Task prompt:
Your answer must be the exact lines below, starting with the line with "The binder was" and going on through the line with "## Trial 2: VH L102V + VH I110L", both included, with no pictures.

Records to use:
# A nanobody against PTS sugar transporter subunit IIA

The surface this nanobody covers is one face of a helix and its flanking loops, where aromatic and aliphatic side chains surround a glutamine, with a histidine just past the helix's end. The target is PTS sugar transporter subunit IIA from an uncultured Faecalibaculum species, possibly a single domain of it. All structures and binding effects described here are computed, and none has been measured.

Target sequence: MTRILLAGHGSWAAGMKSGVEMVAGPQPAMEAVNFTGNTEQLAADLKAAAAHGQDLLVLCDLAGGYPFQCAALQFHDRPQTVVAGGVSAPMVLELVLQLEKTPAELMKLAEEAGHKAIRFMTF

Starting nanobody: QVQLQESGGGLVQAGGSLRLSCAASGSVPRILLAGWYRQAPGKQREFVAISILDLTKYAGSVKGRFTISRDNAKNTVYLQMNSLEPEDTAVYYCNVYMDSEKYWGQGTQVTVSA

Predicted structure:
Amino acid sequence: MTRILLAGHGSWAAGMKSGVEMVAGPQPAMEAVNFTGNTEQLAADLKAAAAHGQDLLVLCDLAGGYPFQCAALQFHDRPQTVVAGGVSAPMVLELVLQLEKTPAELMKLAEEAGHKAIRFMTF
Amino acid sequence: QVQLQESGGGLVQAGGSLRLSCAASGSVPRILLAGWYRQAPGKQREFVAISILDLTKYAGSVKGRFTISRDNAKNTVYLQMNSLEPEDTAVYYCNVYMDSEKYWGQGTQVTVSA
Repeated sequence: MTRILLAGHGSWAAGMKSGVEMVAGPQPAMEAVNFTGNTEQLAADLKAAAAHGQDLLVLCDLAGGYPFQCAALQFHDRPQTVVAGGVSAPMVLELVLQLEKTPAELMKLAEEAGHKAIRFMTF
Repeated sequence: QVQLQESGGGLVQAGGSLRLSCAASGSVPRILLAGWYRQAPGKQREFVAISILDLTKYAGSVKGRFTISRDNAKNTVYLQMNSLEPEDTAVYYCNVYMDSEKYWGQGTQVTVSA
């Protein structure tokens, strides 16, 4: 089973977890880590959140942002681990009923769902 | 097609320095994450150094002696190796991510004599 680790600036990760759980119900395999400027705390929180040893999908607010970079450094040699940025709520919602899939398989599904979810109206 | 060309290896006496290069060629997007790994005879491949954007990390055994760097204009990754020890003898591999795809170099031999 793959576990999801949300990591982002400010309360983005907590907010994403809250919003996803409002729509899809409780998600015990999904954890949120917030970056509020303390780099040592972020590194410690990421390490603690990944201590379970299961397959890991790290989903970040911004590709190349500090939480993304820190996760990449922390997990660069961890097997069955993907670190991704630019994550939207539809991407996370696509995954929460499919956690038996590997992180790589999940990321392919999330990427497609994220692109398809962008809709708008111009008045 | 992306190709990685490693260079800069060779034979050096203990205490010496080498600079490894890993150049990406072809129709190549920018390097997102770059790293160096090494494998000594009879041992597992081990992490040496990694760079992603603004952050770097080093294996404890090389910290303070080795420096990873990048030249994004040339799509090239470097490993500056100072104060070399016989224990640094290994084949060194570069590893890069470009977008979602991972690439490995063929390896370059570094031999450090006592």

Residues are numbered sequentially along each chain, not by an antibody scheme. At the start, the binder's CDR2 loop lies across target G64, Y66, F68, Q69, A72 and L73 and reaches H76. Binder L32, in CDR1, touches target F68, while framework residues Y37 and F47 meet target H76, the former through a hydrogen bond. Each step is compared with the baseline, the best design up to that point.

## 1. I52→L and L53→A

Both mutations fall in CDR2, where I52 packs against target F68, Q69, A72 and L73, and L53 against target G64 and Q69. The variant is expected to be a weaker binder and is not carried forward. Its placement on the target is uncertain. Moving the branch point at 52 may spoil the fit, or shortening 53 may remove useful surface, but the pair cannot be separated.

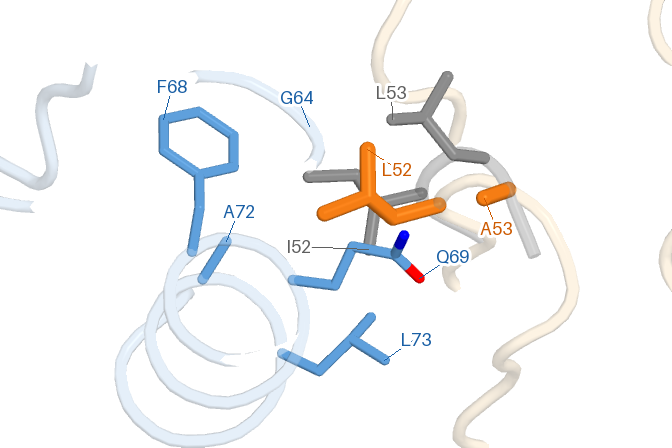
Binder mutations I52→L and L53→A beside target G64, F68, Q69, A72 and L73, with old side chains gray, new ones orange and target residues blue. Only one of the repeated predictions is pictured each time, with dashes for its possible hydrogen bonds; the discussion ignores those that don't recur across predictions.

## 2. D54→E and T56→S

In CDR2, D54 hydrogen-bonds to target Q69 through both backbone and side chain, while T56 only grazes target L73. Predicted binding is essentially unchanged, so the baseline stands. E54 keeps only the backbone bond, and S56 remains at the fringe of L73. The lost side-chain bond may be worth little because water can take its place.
* * *
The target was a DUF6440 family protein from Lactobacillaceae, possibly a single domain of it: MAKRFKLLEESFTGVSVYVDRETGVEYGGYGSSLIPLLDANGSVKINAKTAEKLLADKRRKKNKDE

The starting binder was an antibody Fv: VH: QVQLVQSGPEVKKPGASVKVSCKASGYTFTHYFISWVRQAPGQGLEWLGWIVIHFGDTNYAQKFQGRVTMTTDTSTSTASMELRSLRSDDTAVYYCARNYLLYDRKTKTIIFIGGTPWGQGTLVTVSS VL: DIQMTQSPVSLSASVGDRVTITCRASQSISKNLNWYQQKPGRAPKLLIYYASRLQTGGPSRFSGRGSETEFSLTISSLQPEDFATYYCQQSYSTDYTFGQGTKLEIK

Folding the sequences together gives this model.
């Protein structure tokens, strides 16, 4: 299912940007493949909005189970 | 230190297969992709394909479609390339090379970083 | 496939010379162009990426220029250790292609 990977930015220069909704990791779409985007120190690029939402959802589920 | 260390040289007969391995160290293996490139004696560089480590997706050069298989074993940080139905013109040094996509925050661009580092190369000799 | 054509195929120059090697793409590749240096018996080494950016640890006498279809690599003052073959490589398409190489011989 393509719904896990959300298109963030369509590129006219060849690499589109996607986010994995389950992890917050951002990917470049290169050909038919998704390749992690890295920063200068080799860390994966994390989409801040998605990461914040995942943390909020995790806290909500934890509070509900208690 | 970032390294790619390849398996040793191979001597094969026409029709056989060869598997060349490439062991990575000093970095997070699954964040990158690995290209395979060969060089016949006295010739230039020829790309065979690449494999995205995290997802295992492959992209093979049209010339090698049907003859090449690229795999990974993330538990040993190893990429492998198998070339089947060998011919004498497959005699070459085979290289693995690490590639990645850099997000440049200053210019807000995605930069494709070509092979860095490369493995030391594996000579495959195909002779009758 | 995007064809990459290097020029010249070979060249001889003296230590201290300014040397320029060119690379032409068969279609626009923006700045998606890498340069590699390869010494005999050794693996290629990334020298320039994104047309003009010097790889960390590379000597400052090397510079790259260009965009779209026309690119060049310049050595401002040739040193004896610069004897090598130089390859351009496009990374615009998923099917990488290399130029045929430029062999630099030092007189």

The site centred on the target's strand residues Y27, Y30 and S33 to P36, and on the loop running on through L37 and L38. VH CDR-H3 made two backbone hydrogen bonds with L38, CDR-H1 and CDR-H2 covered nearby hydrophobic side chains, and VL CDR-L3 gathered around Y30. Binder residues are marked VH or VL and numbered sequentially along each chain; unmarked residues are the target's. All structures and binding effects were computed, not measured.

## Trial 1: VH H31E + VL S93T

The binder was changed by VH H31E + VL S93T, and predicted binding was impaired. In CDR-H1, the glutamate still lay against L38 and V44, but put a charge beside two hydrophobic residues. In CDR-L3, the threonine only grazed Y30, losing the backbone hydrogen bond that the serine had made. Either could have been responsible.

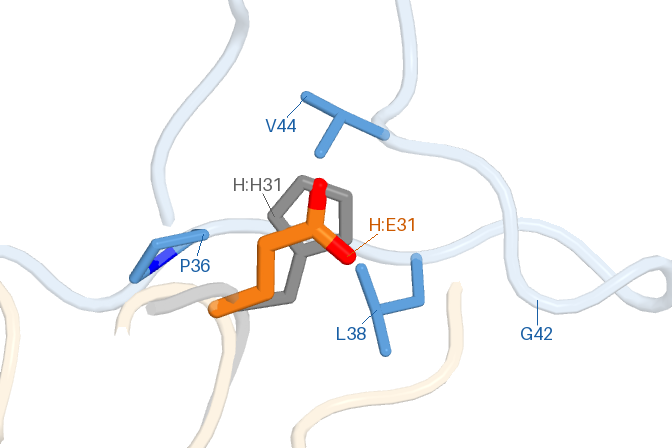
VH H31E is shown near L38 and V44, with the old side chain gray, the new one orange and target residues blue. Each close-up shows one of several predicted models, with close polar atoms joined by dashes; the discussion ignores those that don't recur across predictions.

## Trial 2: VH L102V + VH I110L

Solution for this exercise:
The binder was changed by VH H31E + VL S93T, and predicted binding was impaired. In CDR-H1, the glutamate still lay against L38 and V44, but put a charge beside two hydrophobic residues. In CDR-L3, the threonine only grazed Y30, losing the backbone hydrogen bond that the serine had made. Either could have been responsible.

VH H31E is shown near L38 and V44, with the old side chain gray, the new one orange and target residues blue. Each close-up shows one of several predicted models, with close polar atoms joined by dashes; the discussion ignores those that don't recur across predictions.

## Trial 2: VH L102V + VH I110L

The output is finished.